The response should be the lines of the data, starting at the first and ending at the one that contains "In silico complex, binder", copied without change.

___ INPUT MATERIAL ___

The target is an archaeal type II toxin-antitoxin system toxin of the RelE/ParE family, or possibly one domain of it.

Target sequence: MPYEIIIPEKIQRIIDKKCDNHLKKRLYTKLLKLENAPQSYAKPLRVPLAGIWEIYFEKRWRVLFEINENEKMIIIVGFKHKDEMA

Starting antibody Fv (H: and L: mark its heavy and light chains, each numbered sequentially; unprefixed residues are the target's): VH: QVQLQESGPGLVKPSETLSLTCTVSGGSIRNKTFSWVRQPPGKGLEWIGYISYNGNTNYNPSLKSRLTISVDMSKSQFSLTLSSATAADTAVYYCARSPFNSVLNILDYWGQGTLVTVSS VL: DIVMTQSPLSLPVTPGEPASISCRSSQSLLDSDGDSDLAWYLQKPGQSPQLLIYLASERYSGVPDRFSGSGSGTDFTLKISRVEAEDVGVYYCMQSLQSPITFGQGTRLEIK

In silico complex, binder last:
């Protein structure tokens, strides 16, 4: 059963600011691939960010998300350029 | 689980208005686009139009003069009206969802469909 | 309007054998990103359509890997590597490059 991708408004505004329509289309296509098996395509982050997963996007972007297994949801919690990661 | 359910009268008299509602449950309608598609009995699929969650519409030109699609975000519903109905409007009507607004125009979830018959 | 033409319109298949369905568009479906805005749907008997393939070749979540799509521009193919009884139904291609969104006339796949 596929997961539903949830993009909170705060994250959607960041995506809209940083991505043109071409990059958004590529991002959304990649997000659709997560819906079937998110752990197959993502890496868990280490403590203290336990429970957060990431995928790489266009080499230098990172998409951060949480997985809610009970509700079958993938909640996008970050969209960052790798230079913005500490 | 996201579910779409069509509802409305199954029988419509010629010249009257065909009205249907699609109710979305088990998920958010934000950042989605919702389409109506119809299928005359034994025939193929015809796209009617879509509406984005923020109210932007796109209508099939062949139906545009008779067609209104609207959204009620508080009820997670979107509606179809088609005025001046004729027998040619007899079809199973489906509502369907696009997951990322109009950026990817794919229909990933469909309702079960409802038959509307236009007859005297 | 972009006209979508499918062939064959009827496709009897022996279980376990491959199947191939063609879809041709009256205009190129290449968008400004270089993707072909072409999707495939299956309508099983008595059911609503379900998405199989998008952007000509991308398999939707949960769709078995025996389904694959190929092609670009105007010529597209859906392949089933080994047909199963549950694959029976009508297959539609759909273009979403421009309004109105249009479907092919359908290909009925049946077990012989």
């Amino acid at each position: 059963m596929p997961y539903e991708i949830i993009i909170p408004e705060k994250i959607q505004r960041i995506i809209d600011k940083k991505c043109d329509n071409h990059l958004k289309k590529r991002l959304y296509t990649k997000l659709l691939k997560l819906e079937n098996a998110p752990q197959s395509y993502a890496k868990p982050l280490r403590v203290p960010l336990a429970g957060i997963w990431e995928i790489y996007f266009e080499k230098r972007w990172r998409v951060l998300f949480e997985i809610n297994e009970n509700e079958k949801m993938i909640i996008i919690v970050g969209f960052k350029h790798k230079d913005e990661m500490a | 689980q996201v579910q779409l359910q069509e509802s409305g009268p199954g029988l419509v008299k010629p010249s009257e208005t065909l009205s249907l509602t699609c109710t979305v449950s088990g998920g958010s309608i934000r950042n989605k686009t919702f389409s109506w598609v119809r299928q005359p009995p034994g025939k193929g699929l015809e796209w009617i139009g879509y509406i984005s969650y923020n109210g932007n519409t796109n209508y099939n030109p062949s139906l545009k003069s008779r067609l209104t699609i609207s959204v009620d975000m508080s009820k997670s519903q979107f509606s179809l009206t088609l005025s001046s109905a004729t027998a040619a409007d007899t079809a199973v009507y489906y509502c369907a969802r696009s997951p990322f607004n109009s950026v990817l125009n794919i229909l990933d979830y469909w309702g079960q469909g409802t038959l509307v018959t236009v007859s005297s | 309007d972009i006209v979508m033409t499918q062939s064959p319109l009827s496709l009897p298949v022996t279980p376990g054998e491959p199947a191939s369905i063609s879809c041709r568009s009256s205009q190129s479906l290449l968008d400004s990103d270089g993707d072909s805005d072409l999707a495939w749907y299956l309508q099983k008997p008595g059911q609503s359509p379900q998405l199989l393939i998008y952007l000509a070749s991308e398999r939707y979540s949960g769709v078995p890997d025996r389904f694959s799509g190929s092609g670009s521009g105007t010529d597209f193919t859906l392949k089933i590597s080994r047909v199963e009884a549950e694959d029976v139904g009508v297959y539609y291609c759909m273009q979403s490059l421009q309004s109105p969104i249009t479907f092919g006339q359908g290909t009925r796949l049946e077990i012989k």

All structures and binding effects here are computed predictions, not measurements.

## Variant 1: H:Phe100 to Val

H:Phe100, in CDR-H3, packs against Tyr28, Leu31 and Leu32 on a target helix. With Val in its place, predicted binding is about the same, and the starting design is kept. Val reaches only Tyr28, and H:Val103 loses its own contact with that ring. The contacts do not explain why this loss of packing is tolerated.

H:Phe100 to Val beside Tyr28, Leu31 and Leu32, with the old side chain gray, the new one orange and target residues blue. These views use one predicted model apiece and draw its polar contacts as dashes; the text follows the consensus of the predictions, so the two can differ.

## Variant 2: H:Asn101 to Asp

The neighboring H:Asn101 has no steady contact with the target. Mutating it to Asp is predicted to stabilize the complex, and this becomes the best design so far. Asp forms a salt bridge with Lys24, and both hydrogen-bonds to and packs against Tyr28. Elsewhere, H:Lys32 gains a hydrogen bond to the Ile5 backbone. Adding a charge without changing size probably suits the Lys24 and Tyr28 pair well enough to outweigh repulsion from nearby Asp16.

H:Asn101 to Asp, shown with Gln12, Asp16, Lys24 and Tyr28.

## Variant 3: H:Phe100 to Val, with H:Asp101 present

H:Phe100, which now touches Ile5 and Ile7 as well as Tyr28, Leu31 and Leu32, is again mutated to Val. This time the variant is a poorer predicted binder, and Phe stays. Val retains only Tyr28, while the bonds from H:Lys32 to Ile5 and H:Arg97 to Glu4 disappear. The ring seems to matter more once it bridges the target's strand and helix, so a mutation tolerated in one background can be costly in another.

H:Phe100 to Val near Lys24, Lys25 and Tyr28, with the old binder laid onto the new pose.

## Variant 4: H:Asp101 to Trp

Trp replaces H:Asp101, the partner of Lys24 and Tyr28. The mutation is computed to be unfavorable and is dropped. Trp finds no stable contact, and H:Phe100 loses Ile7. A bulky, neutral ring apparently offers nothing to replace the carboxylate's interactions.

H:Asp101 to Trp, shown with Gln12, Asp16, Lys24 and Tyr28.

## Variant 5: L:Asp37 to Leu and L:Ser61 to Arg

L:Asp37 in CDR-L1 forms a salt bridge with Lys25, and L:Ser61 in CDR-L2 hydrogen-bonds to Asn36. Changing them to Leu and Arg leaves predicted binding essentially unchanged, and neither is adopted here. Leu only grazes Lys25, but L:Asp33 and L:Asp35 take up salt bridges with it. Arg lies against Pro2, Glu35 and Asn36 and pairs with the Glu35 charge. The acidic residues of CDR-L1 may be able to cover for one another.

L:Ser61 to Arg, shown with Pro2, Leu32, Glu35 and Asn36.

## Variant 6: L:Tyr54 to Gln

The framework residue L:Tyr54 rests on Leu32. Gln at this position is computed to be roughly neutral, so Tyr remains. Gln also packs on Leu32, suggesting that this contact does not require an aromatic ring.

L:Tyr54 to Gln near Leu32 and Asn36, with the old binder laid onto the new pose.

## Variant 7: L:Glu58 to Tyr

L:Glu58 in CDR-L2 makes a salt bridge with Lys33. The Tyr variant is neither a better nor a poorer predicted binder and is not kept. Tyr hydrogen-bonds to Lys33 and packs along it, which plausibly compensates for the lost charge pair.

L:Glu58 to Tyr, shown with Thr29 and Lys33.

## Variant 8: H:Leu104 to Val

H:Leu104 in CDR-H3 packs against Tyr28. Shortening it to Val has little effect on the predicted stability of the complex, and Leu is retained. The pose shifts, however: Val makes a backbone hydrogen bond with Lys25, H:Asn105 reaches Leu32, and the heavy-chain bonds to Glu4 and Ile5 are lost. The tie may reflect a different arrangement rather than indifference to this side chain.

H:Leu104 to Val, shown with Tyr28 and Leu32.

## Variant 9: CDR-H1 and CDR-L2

___

OUTPUT FOR THIS TASK:
The target is an archaeal type II toxin-antitoxin system toxin of the RelE/ParE family, or possibly one domain of it.

Target sequence: MPYEIIIPEKIQRIIDKKCDNHLKKRLYTKLLKLENAPQSYAKPLRVPLAGIWEIYFEKRWRVLFEINENEKMIIIVGFKHKDEMA

Starting antibody Fv (H: and L: mark its heavy and light chains, each numbered sequentially; unprefixed residues are the target's): VH: QVQLQESGPGLVKPSETLSLTCTVSGGSIRNKTFSWVRQPPGKGLEWIGYISYNGNTNYNPSLKSRLTISVDMSKSQFSLTLSSATAADTAVYYCARSPFNSVLNILDYWGQGTLVTVSS VL: DIVMTQSPLSLPVTPGEPASISCRSSQSLLDSDGDSDLAWYLQKPGQSPQLLIYLASERYSGVPDRFSGSGSGTDFTLKISRVEAEDVGVYYCMQSLQSPITFGQGTRLEIK

In silico complex, binder last:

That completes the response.